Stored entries
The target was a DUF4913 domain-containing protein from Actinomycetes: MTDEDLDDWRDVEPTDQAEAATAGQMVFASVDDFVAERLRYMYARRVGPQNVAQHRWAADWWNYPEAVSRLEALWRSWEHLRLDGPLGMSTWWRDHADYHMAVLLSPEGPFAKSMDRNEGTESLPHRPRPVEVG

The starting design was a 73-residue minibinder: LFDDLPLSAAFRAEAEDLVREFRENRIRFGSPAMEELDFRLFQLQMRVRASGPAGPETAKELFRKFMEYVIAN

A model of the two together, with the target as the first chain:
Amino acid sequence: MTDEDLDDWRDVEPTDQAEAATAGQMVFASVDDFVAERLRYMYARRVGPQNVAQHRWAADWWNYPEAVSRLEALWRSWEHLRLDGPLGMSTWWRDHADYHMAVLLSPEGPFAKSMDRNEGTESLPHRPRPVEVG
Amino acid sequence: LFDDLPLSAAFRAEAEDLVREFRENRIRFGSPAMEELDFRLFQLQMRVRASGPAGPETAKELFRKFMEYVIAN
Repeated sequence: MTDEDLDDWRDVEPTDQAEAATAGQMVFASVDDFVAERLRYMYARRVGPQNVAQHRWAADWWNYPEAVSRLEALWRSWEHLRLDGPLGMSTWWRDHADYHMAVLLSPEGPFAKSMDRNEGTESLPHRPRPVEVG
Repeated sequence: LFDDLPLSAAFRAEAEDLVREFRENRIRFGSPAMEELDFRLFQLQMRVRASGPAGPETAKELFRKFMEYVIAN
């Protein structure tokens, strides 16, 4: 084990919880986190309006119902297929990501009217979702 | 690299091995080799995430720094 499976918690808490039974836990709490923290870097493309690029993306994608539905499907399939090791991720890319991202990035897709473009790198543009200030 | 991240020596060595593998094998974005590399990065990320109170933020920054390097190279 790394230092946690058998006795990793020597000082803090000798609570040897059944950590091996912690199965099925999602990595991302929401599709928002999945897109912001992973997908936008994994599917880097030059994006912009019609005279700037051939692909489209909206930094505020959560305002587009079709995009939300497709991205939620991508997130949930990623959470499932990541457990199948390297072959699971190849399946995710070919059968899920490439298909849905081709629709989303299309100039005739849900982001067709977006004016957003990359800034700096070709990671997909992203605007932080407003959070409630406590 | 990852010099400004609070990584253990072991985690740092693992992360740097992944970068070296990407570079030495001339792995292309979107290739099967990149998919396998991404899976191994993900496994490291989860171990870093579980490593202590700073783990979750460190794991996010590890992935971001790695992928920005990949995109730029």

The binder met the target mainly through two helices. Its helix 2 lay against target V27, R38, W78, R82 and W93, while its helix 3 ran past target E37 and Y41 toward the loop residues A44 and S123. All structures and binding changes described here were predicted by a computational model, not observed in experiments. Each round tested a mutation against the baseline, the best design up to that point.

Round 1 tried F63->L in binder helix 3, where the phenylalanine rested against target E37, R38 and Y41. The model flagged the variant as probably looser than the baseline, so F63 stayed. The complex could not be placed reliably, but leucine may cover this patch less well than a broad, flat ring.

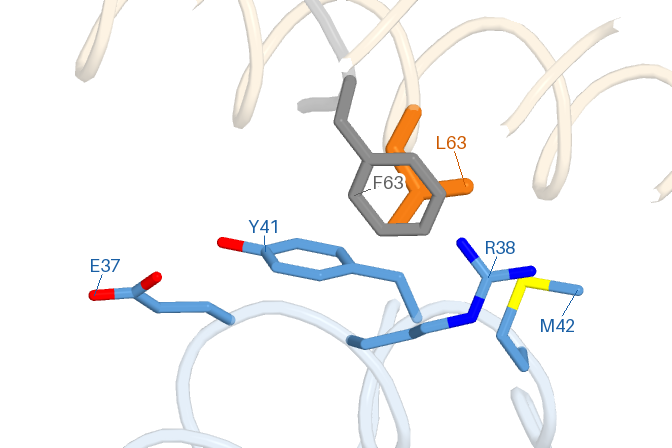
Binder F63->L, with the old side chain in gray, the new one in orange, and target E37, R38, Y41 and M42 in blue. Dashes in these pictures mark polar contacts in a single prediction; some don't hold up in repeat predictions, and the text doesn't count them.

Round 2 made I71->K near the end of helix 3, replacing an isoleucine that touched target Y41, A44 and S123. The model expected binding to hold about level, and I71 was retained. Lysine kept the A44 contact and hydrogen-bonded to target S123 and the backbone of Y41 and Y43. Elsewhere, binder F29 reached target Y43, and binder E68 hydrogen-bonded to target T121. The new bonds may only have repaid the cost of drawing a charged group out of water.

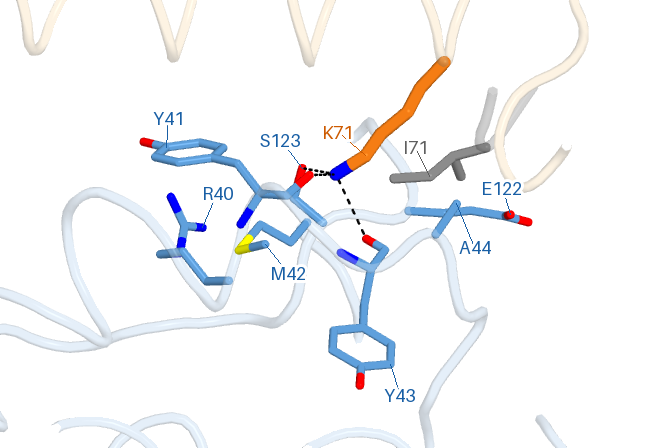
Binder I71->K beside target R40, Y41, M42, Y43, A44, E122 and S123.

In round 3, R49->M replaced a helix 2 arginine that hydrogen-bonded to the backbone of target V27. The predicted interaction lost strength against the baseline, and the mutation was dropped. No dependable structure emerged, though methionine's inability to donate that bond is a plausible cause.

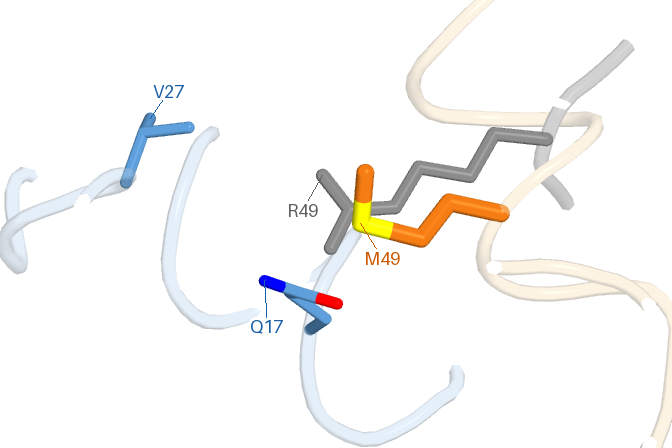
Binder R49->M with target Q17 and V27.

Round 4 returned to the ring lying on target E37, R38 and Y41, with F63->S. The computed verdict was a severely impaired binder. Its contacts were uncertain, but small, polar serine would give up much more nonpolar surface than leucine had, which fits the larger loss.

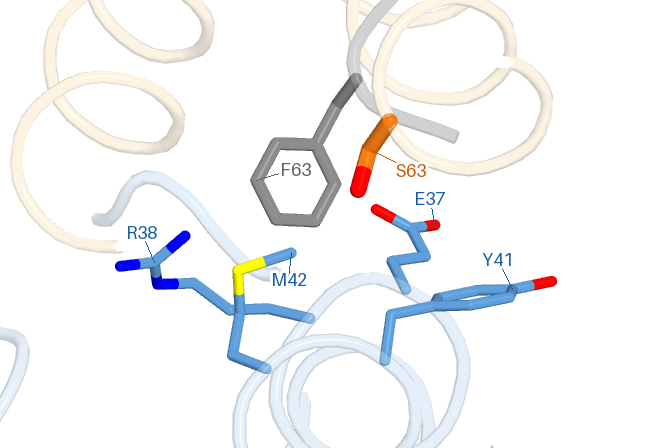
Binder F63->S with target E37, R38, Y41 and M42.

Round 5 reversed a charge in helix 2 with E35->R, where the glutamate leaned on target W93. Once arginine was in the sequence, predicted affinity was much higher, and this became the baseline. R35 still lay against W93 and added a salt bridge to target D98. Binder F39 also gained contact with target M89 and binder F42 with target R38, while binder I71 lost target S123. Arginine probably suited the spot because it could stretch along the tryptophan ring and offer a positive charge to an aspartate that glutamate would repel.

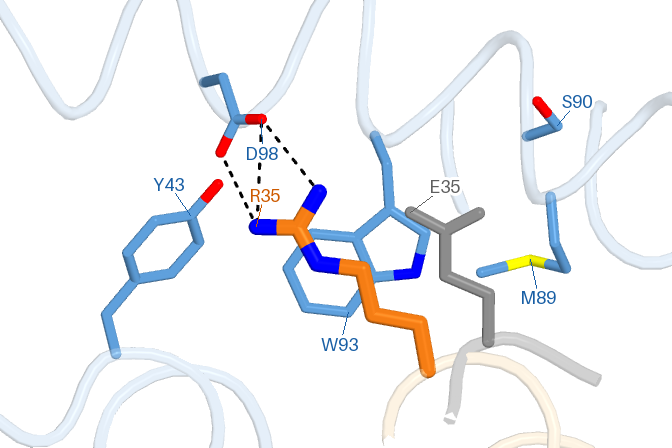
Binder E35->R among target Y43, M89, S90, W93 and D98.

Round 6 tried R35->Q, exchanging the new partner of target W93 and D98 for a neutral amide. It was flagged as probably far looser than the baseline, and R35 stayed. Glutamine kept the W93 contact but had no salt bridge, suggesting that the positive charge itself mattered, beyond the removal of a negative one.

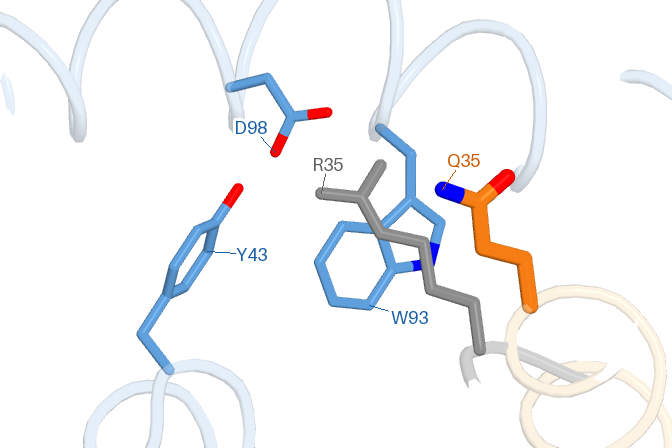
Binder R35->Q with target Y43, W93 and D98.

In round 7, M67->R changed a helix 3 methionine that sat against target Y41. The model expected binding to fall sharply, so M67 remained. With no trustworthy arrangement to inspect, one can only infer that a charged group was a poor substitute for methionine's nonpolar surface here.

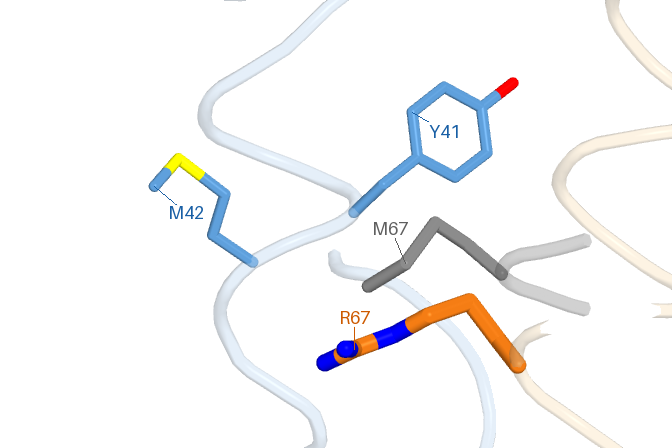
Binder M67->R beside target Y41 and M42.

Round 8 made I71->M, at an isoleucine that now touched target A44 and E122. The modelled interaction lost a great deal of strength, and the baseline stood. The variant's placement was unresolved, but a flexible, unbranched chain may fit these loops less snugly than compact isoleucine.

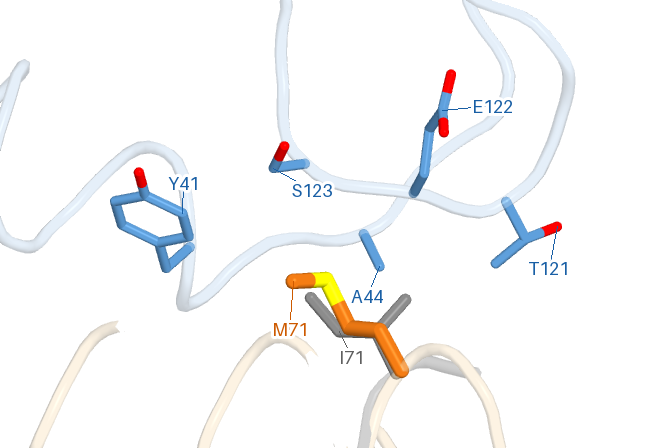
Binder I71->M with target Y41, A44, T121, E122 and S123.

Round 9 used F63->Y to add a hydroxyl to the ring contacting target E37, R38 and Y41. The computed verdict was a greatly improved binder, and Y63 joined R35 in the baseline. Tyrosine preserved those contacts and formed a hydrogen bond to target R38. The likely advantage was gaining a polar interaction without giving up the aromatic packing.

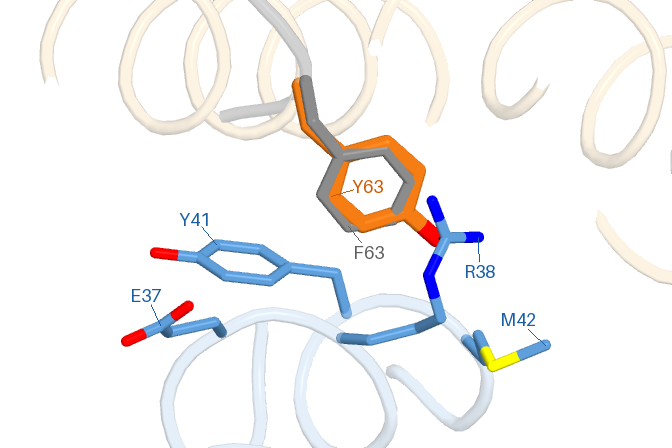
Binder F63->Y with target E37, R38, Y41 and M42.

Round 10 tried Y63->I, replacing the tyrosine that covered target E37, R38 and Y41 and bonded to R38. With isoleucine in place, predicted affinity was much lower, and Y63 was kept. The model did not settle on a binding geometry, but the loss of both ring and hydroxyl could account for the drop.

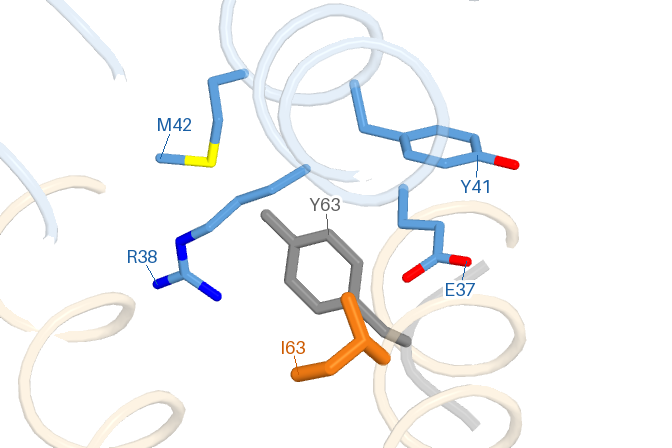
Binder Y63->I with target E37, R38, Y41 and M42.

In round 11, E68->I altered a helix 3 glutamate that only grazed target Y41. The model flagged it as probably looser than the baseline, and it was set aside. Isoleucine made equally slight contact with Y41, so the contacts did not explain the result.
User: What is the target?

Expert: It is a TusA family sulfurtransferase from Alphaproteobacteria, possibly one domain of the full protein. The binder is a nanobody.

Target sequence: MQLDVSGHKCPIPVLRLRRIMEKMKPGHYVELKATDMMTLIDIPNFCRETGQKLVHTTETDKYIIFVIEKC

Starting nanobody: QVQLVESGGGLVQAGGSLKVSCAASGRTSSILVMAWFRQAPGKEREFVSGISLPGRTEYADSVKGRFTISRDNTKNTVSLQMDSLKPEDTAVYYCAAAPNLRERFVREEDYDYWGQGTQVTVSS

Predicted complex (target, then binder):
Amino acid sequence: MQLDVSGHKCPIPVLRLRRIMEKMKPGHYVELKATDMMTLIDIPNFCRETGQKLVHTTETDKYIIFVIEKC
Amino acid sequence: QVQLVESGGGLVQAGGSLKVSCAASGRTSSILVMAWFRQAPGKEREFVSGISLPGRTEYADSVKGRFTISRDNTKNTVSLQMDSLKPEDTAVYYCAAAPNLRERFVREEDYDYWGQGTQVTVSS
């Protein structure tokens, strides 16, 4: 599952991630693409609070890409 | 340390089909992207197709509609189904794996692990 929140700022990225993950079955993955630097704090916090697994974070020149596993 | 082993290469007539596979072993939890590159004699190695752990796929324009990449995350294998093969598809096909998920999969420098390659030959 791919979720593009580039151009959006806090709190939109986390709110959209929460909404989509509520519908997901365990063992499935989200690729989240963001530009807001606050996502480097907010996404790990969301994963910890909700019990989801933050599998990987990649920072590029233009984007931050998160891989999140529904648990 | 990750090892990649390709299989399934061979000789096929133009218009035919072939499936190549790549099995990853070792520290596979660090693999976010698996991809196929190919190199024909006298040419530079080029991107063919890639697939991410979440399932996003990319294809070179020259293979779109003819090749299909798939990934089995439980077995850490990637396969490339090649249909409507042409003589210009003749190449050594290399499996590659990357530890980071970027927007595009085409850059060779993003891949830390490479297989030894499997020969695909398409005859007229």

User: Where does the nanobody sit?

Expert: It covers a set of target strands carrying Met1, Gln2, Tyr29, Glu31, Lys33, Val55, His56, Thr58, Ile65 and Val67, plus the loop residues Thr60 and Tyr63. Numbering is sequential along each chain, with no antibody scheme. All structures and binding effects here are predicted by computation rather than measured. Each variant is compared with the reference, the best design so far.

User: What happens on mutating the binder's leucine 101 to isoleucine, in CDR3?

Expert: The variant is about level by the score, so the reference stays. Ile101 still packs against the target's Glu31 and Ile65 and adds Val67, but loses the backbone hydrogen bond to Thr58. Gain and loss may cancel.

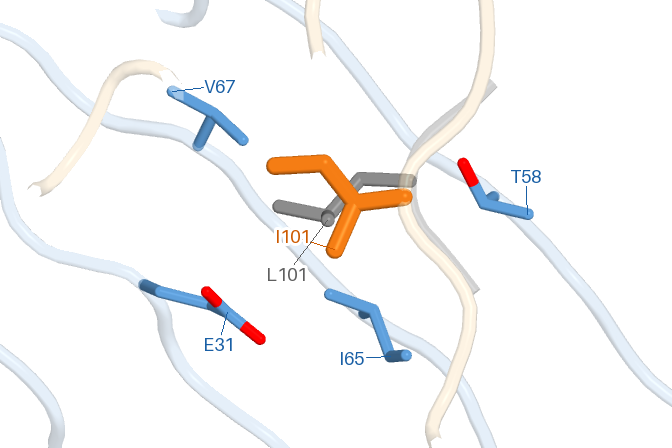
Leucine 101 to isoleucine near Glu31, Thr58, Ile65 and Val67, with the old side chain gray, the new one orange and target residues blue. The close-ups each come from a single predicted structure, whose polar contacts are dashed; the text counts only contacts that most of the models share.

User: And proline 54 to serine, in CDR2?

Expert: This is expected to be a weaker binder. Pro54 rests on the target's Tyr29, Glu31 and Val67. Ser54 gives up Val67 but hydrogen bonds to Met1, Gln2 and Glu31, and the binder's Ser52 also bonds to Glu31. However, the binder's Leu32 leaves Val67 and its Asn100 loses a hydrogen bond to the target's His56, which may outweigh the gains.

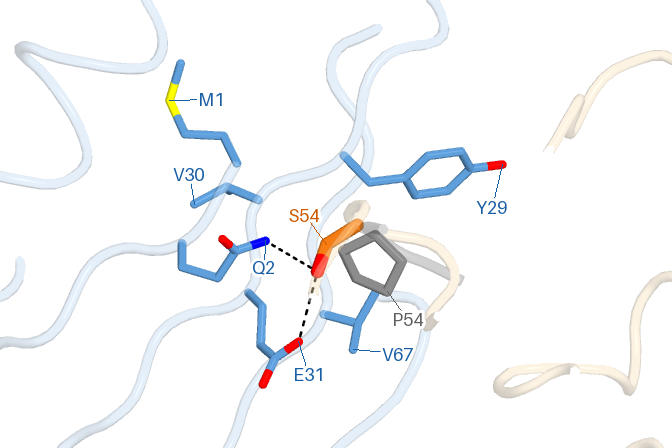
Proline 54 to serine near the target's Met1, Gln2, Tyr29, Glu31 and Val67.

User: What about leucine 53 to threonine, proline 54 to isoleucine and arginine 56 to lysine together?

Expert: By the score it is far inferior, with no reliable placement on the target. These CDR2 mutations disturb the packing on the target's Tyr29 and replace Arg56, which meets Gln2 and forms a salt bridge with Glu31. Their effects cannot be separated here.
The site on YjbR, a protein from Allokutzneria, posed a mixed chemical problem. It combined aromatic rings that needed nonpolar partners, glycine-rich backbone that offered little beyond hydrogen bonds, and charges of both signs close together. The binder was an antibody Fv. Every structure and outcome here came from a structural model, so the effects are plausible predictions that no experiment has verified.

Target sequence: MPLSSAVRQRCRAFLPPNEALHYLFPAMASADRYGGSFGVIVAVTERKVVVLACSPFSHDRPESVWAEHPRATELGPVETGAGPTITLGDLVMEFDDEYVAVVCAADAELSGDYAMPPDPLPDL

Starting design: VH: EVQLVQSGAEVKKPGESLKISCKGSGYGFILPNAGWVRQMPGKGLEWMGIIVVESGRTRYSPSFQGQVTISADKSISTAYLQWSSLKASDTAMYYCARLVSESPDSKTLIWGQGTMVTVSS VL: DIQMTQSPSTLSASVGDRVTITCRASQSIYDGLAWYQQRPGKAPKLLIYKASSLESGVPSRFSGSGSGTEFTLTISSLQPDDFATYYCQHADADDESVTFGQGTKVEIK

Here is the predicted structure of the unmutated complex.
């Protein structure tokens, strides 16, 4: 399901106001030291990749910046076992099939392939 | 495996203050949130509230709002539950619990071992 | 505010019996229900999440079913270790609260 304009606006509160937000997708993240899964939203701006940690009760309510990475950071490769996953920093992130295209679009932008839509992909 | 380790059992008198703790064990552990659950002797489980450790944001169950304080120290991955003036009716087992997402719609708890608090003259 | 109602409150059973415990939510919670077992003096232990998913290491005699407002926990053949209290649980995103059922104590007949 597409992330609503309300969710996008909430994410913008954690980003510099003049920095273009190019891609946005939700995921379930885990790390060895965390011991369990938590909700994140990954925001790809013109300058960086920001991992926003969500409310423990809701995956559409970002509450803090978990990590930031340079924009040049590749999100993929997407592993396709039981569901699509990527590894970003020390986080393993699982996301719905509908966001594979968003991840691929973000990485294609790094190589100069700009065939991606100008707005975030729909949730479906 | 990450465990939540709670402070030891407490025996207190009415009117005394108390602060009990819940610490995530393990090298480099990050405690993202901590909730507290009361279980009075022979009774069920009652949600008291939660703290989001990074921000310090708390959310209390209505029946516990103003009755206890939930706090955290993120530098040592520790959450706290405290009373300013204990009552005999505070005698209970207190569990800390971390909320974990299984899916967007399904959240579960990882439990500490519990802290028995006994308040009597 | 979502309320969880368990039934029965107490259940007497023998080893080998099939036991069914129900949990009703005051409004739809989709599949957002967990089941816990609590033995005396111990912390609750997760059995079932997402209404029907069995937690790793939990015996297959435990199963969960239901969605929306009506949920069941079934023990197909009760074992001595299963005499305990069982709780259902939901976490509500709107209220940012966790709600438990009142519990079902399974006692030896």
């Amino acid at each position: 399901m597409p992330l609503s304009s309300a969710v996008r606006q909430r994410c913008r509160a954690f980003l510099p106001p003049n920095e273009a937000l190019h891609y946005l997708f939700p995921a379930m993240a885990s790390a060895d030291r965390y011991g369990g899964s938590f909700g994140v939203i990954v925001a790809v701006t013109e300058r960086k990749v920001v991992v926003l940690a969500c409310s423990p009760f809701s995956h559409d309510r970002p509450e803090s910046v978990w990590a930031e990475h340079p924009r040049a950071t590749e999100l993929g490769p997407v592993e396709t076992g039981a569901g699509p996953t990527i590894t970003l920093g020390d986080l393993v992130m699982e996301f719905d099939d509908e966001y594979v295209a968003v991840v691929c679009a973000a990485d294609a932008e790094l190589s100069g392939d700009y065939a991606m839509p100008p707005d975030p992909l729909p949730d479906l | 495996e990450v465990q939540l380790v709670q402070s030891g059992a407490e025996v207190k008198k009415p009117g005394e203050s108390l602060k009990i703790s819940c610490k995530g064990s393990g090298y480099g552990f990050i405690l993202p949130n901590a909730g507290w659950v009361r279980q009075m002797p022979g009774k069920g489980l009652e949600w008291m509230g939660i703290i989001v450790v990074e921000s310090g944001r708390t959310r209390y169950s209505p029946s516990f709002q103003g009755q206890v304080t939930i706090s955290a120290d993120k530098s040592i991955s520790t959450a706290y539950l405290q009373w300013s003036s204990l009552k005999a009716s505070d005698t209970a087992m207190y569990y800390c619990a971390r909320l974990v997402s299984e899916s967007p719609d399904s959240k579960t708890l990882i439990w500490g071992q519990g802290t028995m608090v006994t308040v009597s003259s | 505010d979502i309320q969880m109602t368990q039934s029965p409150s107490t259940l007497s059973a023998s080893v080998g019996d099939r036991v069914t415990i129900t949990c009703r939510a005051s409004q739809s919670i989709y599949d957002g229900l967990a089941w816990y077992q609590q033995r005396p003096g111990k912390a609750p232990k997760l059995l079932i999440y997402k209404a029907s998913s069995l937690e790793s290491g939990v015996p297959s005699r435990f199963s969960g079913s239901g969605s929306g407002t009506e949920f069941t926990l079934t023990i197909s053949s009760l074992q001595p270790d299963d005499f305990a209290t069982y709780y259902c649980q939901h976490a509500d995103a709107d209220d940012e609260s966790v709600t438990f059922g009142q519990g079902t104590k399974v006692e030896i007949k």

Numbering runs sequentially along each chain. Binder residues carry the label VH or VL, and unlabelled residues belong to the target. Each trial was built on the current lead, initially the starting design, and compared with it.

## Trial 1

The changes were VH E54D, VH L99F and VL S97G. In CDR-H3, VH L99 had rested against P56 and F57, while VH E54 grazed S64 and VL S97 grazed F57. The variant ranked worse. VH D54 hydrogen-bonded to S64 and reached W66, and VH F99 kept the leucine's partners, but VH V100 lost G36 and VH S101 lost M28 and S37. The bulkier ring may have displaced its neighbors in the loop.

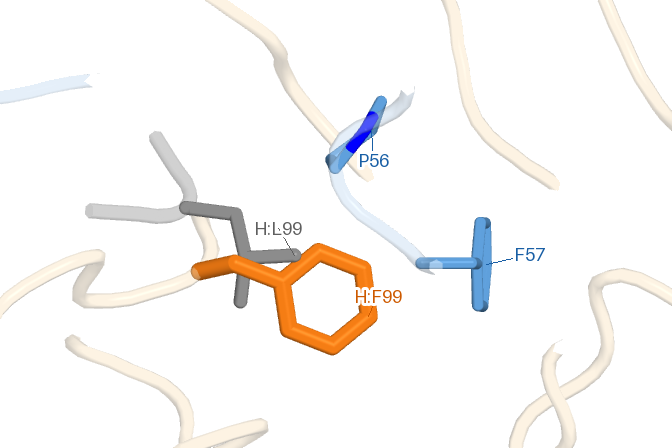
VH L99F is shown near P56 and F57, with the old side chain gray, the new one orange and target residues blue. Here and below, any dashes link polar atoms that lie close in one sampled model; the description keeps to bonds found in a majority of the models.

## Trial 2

## Task item
Only the lines above from the one with "Round 1 tried" to the one with "Binder F63->L, with" should be printed, both included and exactly as written; no picture belongs in the copy.

## Task solution
Round 1 tried F63->L in binder helix 3, where the phenylalanine rested against target E37, R38 and Y41. The model flagged the variant as probably looser than the baseline, so F63 stayed. The complex could not be placed reliably, but leucine may cover this patch less well than a broad, flat ring.

Binder F63->L, with the old side chain in gray, the new one in orange, and target E37, R38, Y41 and M42 in blue. Dashes in these pictures mark polar contacts in a single prediction; some don't hold up in repeat predictions, and the text doesn't count them.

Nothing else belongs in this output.